Records from a data collection
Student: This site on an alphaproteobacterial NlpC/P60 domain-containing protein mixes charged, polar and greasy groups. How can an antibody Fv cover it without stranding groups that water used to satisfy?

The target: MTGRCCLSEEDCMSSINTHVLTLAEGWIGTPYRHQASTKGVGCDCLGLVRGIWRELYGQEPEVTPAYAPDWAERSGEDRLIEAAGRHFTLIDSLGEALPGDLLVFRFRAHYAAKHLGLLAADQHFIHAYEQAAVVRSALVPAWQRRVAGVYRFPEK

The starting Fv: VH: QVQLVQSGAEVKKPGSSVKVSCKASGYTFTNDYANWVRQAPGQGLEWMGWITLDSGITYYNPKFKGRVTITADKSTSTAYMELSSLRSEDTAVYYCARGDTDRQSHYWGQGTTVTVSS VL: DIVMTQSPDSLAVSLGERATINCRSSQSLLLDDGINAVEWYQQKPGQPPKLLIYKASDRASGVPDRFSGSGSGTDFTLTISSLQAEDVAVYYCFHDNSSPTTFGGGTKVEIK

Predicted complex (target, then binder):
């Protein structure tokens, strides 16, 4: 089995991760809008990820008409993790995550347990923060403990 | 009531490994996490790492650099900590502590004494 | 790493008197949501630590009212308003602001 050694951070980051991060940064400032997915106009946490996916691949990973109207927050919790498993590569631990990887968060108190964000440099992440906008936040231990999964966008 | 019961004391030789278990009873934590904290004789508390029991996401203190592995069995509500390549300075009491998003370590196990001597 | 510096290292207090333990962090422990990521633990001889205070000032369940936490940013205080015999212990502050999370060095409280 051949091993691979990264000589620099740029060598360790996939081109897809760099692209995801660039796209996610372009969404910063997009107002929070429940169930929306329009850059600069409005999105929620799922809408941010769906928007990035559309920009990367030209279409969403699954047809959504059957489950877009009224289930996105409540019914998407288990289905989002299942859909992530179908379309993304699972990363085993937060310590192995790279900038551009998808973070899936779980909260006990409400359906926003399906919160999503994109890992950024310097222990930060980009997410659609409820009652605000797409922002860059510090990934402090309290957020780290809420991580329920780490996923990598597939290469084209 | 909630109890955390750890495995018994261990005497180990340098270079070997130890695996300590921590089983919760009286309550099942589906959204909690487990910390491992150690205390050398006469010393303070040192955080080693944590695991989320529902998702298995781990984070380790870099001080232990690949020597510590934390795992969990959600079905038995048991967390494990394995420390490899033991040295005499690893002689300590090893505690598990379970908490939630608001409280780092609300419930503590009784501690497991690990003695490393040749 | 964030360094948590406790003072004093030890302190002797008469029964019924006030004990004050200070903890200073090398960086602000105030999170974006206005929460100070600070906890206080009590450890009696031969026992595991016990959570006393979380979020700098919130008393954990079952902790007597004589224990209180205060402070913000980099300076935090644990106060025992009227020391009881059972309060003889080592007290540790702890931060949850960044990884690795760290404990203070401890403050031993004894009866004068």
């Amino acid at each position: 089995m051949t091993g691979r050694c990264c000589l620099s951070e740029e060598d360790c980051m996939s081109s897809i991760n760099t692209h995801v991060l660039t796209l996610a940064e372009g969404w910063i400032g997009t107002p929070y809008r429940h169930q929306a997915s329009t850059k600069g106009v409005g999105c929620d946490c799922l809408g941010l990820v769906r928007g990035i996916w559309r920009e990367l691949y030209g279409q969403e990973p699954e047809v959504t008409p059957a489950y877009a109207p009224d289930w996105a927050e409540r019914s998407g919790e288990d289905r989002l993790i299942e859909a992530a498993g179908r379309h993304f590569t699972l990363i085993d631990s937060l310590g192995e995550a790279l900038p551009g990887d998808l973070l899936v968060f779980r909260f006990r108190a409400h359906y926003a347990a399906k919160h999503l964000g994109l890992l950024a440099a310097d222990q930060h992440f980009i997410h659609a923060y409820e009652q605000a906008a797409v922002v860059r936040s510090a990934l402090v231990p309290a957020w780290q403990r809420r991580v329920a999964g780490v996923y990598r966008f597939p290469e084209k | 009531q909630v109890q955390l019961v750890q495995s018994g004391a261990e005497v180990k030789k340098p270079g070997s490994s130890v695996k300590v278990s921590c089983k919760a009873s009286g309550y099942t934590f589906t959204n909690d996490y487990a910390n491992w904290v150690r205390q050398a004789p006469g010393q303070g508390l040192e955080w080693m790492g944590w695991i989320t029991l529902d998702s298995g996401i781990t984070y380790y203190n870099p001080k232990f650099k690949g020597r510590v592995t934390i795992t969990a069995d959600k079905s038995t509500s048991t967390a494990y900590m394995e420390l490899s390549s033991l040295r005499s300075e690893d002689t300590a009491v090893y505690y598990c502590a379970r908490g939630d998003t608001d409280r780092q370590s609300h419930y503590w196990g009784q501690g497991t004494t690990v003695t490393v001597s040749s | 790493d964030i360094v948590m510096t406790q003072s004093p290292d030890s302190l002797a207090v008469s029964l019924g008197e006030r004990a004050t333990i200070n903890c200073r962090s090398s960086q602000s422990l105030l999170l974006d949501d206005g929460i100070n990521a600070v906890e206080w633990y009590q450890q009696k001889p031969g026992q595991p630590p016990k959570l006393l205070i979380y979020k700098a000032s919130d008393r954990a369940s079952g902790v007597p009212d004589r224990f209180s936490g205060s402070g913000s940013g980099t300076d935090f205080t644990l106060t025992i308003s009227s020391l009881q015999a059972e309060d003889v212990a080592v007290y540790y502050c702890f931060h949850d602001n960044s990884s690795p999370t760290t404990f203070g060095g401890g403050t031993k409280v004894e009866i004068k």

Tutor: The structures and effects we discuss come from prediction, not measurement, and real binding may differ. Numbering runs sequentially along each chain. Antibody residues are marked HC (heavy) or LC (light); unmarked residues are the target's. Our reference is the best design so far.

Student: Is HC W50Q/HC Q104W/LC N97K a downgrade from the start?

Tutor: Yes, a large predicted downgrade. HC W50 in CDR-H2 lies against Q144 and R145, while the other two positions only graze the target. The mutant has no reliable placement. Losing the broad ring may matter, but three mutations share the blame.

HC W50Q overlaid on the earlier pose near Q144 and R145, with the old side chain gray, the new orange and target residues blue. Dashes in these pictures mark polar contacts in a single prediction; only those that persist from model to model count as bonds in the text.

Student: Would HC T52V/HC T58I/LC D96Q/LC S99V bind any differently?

What the task asks ▸
Reply by returning the full set of records above exactly.

Response ▸
Student: This site on an alphaproteobacterial NlpC/P60 domain-containing protein mixes charged, polar and greasy groups. How can an antibody Fv cover it without stranding groups that water used to satisfy?

The target: MTGRCCLSEEDCMSSINTHVLTLAEGWIGTPYRHQASTKGVGCDCLGLVRGIWRELYGQEPEVTPAYAPDWAERSGEDRLIEAAGRHFTLIDSLGEALPGDLLVFRFRAHYAAKHLGLLAADQHFIHAYEQAAVVRSALVPAWQRRVAGVYRFPEK

The starting Fv: VH: QVQLVQSGAEVKKPGSSVKVSCKASGYTFTNDYANWVRQAPGQGLEWMGWITLDSGITYYNPKFKGRVTITADKSTSTAYMELSSLRSEDTAVYYCARGDTDRQSHYWGQGTTVTVSS VL: DIVMTQSPDSLAVSLGERATINCRSSQSLLLDDGINAVEWYQQKPGQPPKLLIYKASDRASGVPDRFSGSGSGTDFTLTISSLQAEDVAVYYCFHDNSSPTTFGGGTKVEIK

Predicted complex (target, then binder):
């Protein structure tokens, strides 16, 4: 089995991760809008990820008409993790995550347990923060403990 | 009531490994996490790492650099900590502590004494 | 790493008197949501630590009212308003602001 050694951070980051991060940064400032997915106009946490996916691949990973109207927050919790498993590569631990990887968060108190964000440099992440906008936040231990999964966008 | 019961004391030789278990009873934590904290004789508390029991996401203190592995069995509500390549300075009491998003370590196990001597 | 510096290292207090333990962090422990990521633990001889205070000032369940936490940013205080015999212990502050999370060095409280 051949091993691979990264000589620099740029060598360790996939081109897809760099692209995801660039796209996610372009969404910063997009107002929070429940169930929306329009850059600069409005999105929620799922809408941010769906928007990035559309920009990367030209279409969403699954047809959504059957489950877009009224289930996105409540019914998407288990289905989002299942859909992530179908379309993304699972990363085993937060310590192995790279900038551009998808973070899936779980909260006990409400359906926003399906919160999503994109890992950024310097222990930060980009997410659609409820009652605000797409922002860059510090990934402090309290957020780290809420991580329920780490996923990598597939290469084209 | 909630109890955390750890495995018994261990005497180990340098270079070997130890695996300590921590089983919760009286309550099942589906959204909690487990910390491992150690205390050398006469010393303070040192955080080693944590695991989320529902998702298995781990984070380790870099001080232990690949020597510590934390795992969990959600079905038995048991967390494990394995420390490899033991040295005499690893002689300590090893505690598990379970908490939630608001409280780092609300419930503590009784501690497991690990003695490393040749 | 964030360094948590406790003072004093030890302190002797008469029964019924006030004990004050200070903890200073090398960086602000105030999170974006206005929460100070600070906890206080009590450890009696031969026992595991016990959570006393979380979020700098919130008393954990079952902790007597004589224990209180205060402070913000980099300076935090644990106060025992009227020391009881059972309060003889080592007290540790702890931060949850960044990884690795760290404990203070401890403050031993004894009866004068």
């Amino acid at each position: 089995m051949t091993g691979r050694c990264c000589l620099s951070e740029e060598d360790c980051m996939s081109s897809i991760n760099t692209h995801v991060l660039t796209l996610a940064e372009g969404w910063i400032g997009t107002p929070y809008r429940h169930q929306a997915s329009t850059k600069g106009v409005g999105c929620d946490c799922l809408g941010l990820v769906r928007g990035i996916w559309r920009e990367l691949y030209g279409q969403e990973p699954e047809v959504t008409p059957a489950y877009a109207p009224d289930w996105a927050e409540r019914s998407g919790e288990d289905r989002l993790i299942e859909a992530a498993g179908r379309h993304f590569t699972l990363i085993d631990s937060l310590g192995e995550a790279l900038p551009g990887d998808l973070l899936v968060f779980r909260f006990r108190a409400h359906y926003a347990a399906k919160h999503l964000g994109l890992l950024a440099a310097d222990q930060h992440f980009i997410h659609a923060y409820e009652q605000a906008a797409v922002v860059r936040s510090a990934l402090v231990p309290a957020w780290q403990r809420r991580v329920a999964g780490v996923y990598r966008f597939p290469e084209k | 009531q909630v109890q955390l019961v750890q495995s018994g004391a261990e005497v180990k030789k340098p270079g070997s490994s130890v695996k300590v278990s921590c089983k919760a009873s009286g309550y099942t934590f589906t959204n909690d996490y487990a910390n491992w904290v150690r205390q050398a004789p006469g010393q303070g508390l040192e955080w080693m790492g944590w695991i989320t029991l529902d998702s298995g996401i781990t984070y380790y203190n870099p001080k232990f650099k690949g020597r510590v592995t934390i795992t969990a069995d959600k079905s038995t509500s048991t967390a494990y900590m394995e420390l490899s390549s033991l040295r005499s300075e690893d002689t300590a009491v090893y505690y598990c502590a379970r908490g939630d998003t608001d409280r780092q370590s609300h419930y503590w196990g009784q501690g497991t004494t690990v003695t490393v001597s040749s | 790493d964030i360094v948590m510096t406790q003072s004093p290292d030890s302190l002797a207090v008469s029964l019924g008197e006030r004990a004050t333990i200070n903890c200073r962090s090398s960086q602000s422990l105030l999170l974006d949501d206005g929460i100070n990521a600070v906890e206080w633990y009590q450890q009696k001889p031969g026992q595991p630590p016990k959570l006393l205070i979380y979020k700098a000032s919130d008393r954990a369940s079952g902790v007597p009212d004589r224990f209180s936490g205060s402070g913000s940013g980099t300076d935090f205080t644990l106060t025992i308003s009227s020391l009881q015999a059972e309060d003889v212990a080592v007290y540790y502050c702890f931060h949850d602001n960044s990884s690795p999370t760290t404990f203070g060095g401890g403050t031993k409280v004894e009866i004068k």

Tutor: The structures and effects we discuss come from prediction, not measurement, and real binding may differ. Numbering runs sequentially along each chain. Antibody residues are marked HC (heavy) or LC (light); unmarked residues are the target's. Our reference is the best design so far.

Student: Is HC W50Q/HC Q104W/LC N97K a downgrade from the start?

Tutor: Yes, a large predicted downgrade. HC W50 in CDR-H2 lies against Q144 and R145, while the other two positions only graze the target. The mutant has no reliable placement. Losing the broad ring may matter, but three mutations share the blame.

HC W50Q overlaid on the earlier pose near Q144 and R145, with the old side chain gray, the new orange and target residues blue. Dashes in these pictures mark polar contacts in a single prediction; only those that persist from model to model count as bonds in the text.

Student: Would HC T52V/HC T58I/LC D96Q/LC S99V bind any differently?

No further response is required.